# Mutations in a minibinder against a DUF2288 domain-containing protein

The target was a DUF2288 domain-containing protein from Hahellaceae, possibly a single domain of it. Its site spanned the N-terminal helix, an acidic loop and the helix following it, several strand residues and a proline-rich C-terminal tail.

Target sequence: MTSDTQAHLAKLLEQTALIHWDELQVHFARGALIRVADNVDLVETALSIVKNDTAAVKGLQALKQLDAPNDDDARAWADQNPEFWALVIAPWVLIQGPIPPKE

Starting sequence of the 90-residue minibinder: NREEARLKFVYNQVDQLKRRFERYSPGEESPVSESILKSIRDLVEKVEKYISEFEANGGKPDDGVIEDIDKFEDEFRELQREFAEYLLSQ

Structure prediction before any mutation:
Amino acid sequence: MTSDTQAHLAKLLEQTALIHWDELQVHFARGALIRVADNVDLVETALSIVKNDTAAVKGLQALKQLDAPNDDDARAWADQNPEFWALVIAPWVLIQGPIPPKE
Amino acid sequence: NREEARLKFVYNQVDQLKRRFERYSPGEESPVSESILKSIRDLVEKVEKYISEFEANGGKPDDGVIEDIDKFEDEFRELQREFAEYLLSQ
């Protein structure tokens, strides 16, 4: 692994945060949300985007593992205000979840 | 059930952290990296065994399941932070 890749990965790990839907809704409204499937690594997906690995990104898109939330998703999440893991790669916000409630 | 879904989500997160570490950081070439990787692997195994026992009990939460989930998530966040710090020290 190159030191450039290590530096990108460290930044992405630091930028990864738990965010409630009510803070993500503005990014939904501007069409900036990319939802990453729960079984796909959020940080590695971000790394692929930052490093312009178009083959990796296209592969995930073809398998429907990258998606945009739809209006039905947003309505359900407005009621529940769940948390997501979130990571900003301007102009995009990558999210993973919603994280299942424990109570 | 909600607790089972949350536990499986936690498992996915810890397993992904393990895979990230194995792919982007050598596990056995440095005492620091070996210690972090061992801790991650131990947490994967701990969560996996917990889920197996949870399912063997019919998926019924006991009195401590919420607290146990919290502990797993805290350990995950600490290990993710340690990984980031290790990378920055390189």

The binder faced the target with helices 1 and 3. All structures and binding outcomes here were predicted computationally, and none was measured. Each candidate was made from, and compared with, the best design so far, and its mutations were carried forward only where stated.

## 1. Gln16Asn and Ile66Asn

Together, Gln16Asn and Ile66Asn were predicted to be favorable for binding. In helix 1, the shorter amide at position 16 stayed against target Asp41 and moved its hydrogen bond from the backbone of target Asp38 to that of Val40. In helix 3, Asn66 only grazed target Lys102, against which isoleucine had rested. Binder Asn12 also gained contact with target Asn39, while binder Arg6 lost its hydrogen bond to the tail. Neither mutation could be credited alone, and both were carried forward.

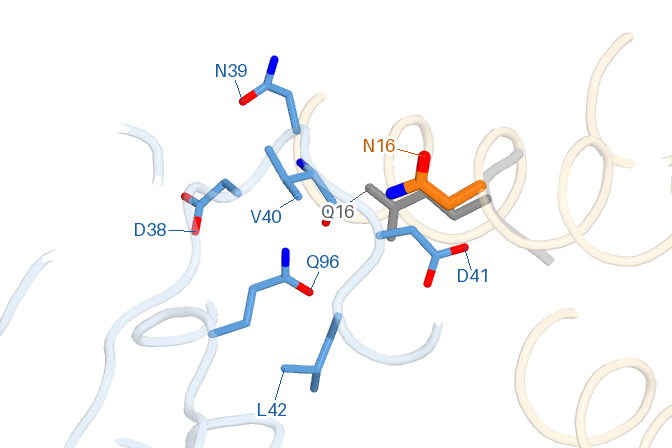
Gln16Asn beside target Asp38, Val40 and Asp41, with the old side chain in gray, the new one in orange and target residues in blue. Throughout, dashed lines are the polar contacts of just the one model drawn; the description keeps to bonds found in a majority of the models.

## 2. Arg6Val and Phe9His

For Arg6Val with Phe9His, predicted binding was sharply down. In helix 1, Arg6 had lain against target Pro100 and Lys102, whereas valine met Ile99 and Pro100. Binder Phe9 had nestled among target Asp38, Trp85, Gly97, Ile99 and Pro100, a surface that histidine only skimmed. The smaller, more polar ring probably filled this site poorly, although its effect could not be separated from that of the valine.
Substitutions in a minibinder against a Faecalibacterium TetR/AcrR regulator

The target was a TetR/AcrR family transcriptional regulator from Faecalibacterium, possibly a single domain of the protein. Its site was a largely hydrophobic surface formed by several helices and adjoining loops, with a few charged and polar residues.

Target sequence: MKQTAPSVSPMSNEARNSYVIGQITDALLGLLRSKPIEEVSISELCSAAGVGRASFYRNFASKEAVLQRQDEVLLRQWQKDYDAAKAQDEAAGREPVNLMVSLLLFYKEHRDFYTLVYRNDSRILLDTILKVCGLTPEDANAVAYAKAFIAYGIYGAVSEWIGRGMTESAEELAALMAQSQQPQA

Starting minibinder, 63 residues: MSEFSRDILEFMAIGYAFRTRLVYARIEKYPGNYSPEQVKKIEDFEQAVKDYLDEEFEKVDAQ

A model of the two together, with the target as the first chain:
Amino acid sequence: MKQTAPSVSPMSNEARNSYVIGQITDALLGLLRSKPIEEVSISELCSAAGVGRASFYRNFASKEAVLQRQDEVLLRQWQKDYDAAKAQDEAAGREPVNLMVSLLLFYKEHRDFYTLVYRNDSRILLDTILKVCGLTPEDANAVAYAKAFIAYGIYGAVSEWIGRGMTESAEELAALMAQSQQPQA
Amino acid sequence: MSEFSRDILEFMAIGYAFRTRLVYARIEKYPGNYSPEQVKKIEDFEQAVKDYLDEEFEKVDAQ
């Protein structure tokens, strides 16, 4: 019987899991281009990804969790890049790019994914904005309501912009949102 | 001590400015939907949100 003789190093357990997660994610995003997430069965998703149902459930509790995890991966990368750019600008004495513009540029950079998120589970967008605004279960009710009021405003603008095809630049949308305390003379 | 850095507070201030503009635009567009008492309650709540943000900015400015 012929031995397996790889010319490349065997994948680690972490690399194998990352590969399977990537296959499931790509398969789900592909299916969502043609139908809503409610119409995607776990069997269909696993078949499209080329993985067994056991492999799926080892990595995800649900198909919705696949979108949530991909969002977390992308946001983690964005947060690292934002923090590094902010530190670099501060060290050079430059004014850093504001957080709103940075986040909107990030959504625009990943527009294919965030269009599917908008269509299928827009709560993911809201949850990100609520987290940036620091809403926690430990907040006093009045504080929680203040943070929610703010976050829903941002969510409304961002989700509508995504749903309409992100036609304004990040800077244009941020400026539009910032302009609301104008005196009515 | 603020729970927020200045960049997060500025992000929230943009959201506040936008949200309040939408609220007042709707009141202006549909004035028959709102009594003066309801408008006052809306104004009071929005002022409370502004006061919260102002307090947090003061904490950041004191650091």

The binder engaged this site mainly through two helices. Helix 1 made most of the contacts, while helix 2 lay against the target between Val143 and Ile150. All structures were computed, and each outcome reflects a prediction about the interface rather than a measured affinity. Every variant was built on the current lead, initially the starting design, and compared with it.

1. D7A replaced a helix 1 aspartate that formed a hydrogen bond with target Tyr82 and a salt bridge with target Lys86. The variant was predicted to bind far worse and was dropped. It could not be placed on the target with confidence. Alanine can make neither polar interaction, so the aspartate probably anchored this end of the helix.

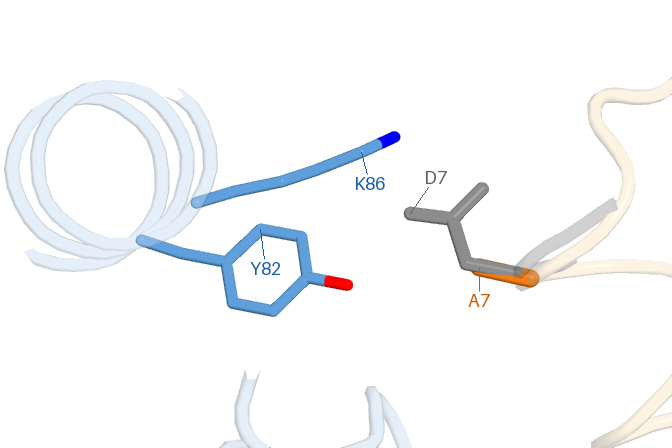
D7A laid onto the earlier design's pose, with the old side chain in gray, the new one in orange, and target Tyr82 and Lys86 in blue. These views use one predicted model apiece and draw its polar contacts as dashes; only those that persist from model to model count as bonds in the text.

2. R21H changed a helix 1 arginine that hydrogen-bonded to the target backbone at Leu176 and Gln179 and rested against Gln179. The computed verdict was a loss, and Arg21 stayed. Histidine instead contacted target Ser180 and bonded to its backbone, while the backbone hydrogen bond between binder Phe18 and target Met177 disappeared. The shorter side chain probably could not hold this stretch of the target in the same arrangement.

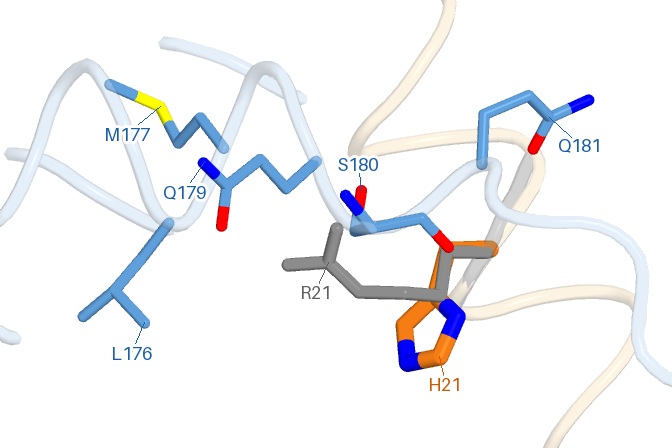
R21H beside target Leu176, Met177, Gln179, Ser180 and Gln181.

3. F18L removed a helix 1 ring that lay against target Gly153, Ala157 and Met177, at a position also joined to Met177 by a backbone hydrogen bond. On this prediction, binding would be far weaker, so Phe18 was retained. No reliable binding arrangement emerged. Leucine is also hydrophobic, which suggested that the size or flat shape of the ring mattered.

☆ ☆ ☆

#### Task instructions
Only lines with the word "made" are wanted, so copy each one from the records.

#### Task output
The binder faced the target with helices 1 and 3. All structures and binding outcomes here were predicted computationally, and none was measured. Each candidate was made from, and compared with, the best design so far, and its mutations were carried forward only where stated.
The binder engaged this site mainly through two helices. Helix 1 made most of the contacts, while helix 2 lay against the target between Val143 and Ile150. All structures were computed, and each outcome reflects a prediction about the interface rather than a measured affinity. Every variant was built on the current lead, initially the starting design, and compared with it.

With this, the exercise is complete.